- Opening Delimiter -
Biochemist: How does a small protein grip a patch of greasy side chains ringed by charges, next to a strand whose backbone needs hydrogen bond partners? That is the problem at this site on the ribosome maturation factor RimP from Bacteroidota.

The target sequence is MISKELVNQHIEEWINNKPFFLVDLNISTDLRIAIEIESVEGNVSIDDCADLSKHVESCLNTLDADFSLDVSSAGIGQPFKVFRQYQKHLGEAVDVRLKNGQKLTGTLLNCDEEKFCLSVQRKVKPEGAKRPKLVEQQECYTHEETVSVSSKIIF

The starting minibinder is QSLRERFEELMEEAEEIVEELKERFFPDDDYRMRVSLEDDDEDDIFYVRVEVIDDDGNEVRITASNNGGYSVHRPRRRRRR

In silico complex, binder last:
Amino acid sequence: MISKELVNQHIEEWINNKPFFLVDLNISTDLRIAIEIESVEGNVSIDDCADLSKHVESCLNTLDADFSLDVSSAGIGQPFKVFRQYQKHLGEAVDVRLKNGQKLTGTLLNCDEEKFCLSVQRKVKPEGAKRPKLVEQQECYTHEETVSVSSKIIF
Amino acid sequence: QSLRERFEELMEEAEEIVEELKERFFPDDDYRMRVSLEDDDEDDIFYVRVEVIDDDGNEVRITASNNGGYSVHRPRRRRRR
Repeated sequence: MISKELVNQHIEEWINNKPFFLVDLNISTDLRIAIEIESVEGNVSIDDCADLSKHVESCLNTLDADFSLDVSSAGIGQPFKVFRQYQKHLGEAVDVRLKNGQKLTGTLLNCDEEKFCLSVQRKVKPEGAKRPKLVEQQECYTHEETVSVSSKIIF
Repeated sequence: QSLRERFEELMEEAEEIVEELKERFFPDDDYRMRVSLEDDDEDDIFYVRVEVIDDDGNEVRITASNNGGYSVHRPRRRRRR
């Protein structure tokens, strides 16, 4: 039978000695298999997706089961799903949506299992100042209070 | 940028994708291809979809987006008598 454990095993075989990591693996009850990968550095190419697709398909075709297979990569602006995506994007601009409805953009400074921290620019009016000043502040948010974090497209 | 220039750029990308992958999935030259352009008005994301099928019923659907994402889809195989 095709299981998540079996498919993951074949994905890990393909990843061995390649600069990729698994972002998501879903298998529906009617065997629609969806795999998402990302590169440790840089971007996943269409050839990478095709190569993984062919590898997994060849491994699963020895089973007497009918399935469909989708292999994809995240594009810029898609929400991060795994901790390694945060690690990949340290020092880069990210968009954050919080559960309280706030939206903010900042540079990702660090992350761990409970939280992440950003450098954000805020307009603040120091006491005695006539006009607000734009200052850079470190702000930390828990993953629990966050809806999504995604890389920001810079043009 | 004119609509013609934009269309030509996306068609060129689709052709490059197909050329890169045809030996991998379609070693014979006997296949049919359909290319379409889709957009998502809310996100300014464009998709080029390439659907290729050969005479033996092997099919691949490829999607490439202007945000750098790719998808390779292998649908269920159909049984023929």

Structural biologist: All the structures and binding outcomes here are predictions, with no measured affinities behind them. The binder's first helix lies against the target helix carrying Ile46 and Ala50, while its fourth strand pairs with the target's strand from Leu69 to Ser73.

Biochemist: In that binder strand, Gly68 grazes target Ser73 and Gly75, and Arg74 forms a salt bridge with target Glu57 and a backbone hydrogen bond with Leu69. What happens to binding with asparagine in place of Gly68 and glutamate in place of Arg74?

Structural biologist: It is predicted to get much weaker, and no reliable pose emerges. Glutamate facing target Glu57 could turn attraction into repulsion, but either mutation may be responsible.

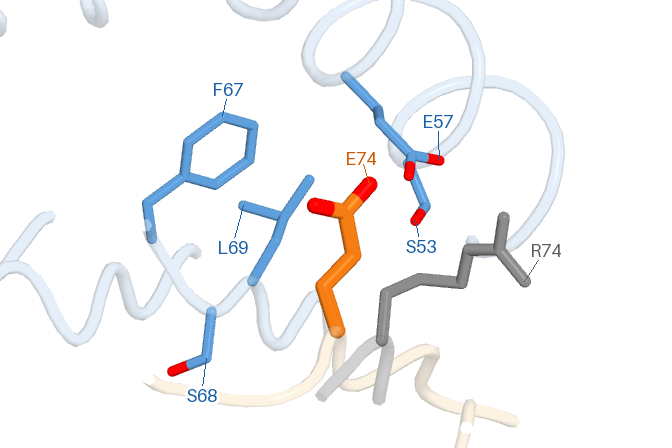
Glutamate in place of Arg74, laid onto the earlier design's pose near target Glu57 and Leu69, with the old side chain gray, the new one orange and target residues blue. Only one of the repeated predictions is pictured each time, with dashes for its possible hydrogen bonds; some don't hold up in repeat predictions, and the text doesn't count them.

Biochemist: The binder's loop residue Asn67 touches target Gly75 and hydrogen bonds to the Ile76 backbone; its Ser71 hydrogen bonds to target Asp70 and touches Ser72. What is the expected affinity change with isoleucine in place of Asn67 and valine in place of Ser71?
- Closing Delimiter -
- Opening Delimiter -
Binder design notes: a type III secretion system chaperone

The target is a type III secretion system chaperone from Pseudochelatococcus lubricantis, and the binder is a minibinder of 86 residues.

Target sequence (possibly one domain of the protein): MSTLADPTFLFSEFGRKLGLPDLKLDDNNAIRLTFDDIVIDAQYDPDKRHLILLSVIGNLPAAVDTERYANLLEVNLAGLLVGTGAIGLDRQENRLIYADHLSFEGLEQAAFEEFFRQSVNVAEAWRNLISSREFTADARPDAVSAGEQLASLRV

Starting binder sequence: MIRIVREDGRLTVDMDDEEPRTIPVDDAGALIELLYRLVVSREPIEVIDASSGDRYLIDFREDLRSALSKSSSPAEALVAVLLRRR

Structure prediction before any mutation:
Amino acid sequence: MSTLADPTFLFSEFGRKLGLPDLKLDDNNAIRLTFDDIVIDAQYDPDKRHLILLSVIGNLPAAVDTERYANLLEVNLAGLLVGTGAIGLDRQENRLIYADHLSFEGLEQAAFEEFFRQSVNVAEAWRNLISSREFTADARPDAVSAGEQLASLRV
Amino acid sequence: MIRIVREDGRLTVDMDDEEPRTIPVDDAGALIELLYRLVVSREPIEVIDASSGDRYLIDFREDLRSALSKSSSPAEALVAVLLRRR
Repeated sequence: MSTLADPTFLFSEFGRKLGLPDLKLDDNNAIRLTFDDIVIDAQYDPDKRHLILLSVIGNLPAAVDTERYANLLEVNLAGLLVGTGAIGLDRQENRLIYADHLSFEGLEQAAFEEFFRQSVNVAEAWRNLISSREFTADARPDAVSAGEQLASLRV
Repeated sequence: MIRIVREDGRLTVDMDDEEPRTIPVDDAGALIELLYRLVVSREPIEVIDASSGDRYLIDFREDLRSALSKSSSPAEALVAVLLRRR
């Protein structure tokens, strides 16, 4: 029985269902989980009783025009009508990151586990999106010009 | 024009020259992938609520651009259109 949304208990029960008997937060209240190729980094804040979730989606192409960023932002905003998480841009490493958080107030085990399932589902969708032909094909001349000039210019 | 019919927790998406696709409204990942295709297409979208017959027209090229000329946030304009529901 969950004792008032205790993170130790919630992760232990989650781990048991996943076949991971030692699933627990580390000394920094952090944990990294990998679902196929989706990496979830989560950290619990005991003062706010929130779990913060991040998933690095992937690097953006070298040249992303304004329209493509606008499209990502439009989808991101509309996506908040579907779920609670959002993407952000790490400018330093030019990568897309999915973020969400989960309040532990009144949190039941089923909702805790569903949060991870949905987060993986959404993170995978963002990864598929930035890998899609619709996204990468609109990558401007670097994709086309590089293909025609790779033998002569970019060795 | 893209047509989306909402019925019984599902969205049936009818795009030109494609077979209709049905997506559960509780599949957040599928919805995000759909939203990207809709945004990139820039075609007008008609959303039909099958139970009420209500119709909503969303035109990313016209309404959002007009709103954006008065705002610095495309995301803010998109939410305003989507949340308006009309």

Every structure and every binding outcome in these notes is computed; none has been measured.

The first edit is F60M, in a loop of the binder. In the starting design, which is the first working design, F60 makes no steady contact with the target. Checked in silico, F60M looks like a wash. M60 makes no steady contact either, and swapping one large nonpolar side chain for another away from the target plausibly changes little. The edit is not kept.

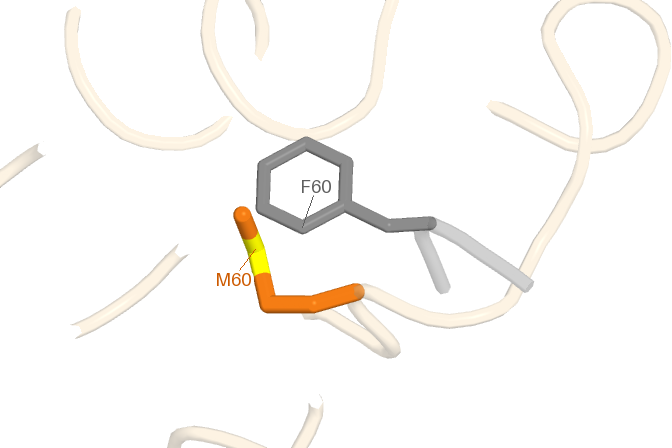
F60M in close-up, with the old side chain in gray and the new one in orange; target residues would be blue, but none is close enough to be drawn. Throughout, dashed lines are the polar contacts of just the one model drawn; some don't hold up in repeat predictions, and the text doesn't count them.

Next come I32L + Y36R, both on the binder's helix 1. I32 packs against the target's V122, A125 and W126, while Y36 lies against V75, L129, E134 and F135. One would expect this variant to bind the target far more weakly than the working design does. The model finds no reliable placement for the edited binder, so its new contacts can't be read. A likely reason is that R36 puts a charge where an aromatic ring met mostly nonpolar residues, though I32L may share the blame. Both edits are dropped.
- Closing Delimiter -
Exercise prompt: All lines in the data above from the one with "Glutamate in place of Arg74, laid" through the one with "Biochemist: The binder's" must be repeated exactly, and no others.

Solution to this task:
Glutamate in place of Arg74, laid onto the earlier design's pose near target Glu57 and Leu69, with the old side chain gray, the new one orange and target residues blue. Only one of the repeated predictions is pictured each time, with dashes for its possible hydrogen bonds; some don't hold up in repeat predictions, and the text doesn't count them.

Biochemist: The binder's loop residue Asn67 touches target Gly75 and hydrogen bonds to the Ile76 backbone; its Ser71 hydrogen bonds to target Asp70 and touches Ser72. What is the expected affinity change with isoleucine in place of Asn67 and valine in place of Ser71?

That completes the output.